Thronverzicht

ursprünglich veröffentlicht am 2010-03-24

Welch ein Aha.Erlebnis – letztes Wochenende – 2. Modul der Basisausbildung zum PentaDesign.Coach – wir machten am Donnerstag die Linien durch – Freitag und Samstag dann die Schaltkreise, Kanäle und Tore – und langsam be.greife ich einige der Zusammenhänge – zumindest so in groben Zügen.

Und mitten im Chaos geht es dann auch noch um die Rollentore – und der Bedeutung bei den einzelnen Linien – und überhaupt und ausserdem – und dann kommt da ein Wort – bei Tor 7 – Linie 4 – Thronverzicht – autsch – ertappt – die Rolle meines bisherigen – und voraussichtlich auch zukünftigen – Lebens.

Konkret bedeutet das für mich – und in der bisherigen Ausprägung – ich beginne etwas Neues – engagiere mich voll – und falls meine Leistung nicht gebührend anerkannt wird – verzichte ich dankend – und such mir einen neuen Thron, den ich so lange besteige, bis ich mal wieder für mich entscheide, dass es genug der Erfahrung ist.

Und das gilt sowohl beruflich – als auch privat – no na ned – schließlich bin ich nicht umsonst zum 3. Mal geschieden – sobalds zur Routine wird, ist die Spannung raus – und ich brauch ne neue Herausforderung.

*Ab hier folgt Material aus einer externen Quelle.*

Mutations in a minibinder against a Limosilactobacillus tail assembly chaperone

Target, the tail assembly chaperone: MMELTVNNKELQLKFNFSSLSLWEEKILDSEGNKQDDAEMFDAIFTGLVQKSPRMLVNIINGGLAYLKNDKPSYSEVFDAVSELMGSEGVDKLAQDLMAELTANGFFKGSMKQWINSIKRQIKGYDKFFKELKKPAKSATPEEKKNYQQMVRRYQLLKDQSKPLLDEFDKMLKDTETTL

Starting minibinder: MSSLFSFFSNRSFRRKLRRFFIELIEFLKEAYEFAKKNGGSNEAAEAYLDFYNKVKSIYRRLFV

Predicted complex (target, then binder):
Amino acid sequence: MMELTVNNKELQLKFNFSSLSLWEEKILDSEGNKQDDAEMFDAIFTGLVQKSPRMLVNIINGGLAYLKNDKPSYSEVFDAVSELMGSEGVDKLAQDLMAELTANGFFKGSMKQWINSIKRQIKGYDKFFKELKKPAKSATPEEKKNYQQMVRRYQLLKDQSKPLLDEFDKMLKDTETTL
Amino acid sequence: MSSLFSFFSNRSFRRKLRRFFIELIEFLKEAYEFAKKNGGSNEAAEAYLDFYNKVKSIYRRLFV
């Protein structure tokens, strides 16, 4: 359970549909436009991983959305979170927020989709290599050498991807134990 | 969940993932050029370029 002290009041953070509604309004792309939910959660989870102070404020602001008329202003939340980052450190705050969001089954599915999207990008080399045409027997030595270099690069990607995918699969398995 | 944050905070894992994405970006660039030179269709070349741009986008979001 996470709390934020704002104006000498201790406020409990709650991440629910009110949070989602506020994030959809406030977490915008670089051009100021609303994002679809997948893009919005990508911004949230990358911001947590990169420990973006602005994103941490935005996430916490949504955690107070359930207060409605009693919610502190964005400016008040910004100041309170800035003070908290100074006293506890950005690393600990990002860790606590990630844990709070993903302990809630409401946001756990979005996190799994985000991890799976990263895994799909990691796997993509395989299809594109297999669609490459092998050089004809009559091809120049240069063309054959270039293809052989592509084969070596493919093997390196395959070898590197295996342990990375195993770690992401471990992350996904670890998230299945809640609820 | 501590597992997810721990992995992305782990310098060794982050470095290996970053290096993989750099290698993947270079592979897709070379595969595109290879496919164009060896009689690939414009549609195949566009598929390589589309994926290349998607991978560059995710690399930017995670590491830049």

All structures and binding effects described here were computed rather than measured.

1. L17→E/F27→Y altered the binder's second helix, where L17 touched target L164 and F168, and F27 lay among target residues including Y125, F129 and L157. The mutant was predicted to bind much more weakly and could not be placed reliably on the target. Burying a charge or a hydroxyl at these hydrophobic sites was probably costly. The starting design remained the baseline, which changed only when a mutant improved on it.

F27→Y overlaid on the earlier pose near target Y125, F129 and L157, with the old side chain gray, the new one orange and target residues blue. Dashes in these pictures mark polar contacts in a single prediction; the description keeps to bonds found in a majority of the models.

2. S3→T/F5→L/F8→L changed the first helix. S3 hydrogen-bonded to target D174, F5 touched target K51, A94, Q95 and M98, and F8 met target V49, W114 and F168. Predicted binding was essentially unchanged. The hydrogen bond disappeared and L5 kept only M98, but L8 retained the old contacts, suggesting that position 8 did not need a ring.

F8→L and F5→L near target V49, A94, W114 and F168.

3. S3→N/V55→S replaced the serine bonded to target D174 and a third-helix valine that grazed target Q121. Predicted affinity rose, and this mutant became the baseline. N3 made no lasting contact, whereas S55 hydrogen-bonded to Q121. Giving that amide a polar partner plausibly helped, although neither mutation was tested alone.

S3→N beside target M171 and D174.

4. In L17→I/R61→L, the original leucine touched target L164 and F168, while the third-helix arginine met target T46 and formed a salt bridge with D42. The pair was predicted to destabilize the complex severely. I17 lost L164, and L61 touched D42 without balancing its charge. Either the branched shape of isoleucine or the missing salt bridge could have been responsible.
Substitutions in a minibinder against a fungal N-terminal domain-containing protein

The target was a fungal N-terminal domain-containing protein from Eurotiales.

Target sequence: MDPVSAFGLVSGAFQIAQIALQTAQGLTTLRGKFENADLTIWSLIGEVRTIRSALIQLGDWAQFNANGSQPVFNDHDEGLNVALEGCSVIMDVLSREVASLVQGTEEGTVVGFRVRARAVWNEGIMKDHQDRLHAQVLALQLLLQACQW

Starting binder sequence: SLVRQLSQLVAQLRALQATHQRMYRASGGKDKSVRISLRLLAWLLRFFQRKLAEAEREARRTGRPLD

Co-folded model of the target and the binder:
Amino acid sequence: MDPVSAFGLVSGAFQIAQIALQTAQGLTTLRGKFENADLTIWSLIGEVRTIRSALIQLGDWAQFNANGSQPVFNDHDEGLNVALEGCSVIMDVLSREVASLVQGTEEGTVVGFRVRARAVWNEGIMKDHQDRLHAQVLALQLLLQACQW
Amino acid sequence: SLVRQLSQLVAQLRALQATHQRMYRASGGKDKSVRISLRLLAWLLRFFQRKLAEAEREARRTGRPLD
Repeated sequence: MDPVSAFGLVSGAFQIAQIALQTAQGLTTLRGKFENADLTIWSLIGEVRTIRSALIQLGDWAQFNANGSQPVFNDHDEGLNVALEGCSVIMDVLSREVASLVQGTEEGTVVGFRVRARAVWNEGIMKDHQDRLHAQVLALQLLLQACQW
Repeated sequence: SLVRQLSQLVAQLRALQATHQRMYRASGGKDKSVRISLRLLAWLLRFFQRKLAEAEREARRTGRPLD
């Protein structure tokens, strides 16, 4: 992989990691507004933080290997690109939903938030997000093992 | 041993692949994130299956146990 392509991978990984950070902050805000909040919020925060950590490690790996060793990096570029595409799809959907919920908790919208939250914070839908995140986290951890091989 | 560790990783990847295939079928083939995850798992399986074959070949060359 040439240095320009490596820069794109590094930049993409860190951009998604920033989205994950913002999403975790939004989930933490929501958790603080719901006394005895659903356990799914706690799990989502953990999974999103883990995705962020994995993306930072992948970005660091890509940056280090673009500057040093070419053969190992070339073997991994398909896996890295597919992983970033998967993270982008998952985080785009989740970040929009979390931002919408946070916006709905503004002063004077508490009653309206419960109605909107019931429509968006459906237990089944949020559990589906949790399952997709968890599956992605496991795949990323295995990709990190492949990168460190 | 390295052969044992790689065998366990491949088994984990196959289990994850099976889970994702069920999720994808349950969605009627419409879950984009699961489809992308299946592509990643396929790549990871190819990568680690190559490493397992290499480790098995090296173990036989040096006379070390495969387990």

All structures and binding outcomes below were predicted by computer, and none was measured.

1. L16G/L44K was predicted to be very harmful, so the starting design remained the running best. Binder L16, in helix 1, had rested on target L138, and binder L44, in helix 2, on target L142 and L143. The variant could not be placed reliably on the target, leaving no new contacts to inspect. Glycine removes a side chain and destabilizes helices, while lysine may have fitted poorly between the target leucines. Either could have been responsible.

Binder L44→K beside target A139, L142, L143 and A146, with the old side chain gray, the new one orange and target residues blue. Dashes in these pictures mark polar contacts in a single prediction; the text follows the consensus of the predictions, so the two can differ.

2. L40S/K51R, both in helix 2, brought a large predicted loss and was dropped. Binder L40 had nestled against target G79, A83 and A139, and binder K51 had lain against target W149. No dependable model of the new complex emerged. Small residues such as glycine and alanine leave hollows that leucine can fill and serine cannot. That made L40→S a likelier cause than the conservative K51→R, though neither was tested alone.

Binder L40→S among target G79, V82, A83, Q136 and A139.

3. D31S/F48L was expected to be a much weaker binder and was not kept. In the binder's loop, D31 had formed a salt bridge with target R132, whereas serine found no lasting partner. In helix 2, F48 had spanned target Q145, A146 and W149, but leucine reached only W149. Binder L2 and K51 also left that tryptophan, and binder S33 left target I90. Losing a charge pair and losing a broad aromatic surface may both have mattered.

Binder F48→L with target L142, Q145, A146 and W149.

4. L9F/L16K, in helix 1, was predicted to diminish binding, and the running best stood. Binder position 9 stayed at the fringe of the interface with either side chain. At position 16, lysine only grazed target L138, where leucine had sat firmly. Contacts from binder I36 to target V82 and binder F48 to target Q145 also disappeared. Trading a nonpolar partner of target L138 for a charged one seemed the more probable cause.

Beruflich wars auch immer so – ich hab mich wo rein gesteigert – hab nach bestem Wissen und Gewissen agiert – und wenn ich dann sozusagen zum inventar gezählt wurde – meine Leistungen nicht (mehr) anerkannt wurden – suchte ich mir ein neues Betätigungsfeld.

Oder auch, wenn ich begeistert aufgenommen wurde – und dann jemand dachte, er könne und müsse mir Terror machen. Was mir jetzt so beim drüber nachdenken aufgefallen war ist, dass sich die Dauer meiner früheren unselbständigen Jobs immer abgewechselt haben.

Im 1. Job war ich ca. 1 Jahr – die Firma ging in Konkurs

Dann war ich über 4 Jahre – kündigte selbst als die Abteilung in eine anderes Bundesland velagert wurde

Die nächste war so eine, wo ich mit Begeisterung eingestellt wurde, meine Leistungen voll gewürdigt – bis ich unterschrieben hatte – dann gabs schon im 1. Monat kein Geld – der Prokurist machte Terror – und nach 4 Monaten (befristet) war der Spuk zu Ende.

Danach kamen wir 3 ruhige Jahre, wos dann halt wieder fad wurde auf die Dauer.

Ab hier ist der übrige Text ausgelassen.